С наступлением утра ко мне сбежался весь город; трудно и даже невозможно выразить, как были все изумлены, как все меня жалели, как удручали меня своими восклицаниями и расстраивали плачем. Особенно терзали своими жалобами и рыданиями клирики и прежде всего мои ученики, так что я более страдал от их сострадания, чем от своей раны, сильнее чувствовал стыд, чем нанесенные удары, и мучился больше от срама, чем от физической боли.

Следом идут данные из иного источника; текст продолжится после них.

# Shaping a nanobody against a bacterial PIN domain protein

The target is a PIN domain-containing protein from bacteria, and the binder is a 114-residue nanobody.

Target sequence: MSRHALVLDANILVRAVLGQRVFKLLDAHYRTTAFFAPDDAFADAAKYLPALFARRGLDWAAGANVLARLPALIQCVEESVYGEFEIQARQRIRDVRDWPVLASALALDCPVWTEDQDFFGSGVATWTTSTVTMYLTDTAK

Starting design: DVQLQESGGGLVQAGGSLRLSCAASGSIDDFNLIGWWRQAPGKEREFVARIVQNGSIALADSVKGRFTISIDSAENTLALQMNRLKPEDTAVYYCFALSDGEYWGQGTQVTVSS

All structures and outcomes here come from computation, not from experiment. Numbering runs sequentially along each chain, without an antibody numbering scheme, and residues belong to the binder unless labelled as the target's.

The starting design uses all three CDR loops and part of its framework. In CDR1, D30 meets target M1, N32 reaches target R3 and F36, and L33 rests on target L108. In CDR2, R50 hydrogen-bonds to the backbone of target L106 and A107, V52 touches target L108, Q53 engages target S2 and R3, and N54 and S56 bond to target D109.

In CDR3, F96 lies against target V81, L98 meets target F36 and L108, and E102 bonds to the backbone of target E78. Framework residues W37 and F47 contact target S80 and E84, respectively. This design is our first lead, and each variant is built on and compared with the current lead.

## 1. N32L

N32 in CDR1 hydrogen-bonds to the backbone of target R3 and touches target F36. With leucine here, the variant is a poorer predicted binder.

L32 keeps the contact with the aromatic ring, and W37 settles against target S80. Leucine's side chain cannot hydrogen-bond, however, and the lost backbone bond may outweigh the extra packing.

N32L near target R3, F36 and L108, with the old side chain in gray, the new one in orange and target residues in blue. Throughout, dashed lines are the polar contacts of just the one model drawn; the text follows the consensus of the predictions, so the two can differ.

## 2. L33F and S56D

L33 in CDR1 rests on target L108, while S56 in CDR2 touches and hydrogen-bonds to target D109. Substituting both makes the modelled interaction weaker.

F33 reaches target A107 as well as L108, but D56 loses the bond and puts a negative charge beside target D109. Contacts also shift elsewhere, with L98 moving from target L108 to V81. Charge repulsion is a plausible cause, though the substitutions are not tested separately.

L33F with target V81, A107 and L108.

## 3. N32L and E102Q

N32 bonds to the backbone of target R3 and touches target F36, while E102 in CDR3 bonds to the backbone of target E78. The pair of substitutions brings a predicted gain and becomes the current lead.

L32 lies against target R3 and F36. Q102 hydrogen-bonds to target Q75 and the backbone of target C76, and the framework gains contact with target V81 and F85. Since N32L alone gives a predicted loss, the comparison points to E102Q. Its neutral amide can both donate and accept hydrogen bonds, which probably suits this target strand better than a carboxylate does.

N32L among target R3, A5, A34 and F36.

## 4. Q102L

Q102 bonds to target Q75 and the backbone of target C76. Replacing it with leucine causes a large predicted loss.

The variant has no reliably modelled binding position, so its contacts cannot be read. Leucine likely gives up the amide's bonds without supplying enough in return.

Я все думал о том, какой громкой славой я пользовался и как легко слепой случай унизил ее и даже совсем уничтожил; как справедливо покарал меня суд божий в той части моего тела, коей я согрешил; сколь справедливым предательством отплатил мне тот человек, которого раньше я сам предал; как превознесут это явно справедливое возмездие мои противники, какие волнения неутешной горести причинит эта рана моим родным и друзьям; как по всему свету распространится весть о моем величайшем позоре. Куда же мне деться? С каким лицом я покажусь публично? Ведь все будут указывать на меня пальцами и всячески злословить обо мне, для всех я буду чудовищным зрелищем. Немало меня смущало также и то, что, согласно суровой букве закона, евнухи настолько отвержены перед Господом, что людям, оскопленным полностью или частично, воспрещается входить во храм, как зловонным и нечистым, и даже животные такого рода считаются непригодными для жертвоприношения. Книга Левит гласит: "Вы не должны приносить в жертву Господу никакого животного с раздавленными, или отрезанными, или отсеченными, или с отнятыми тестикулами". А во Второзаконии говорится: "Да не войдет в божий храм евнух"”.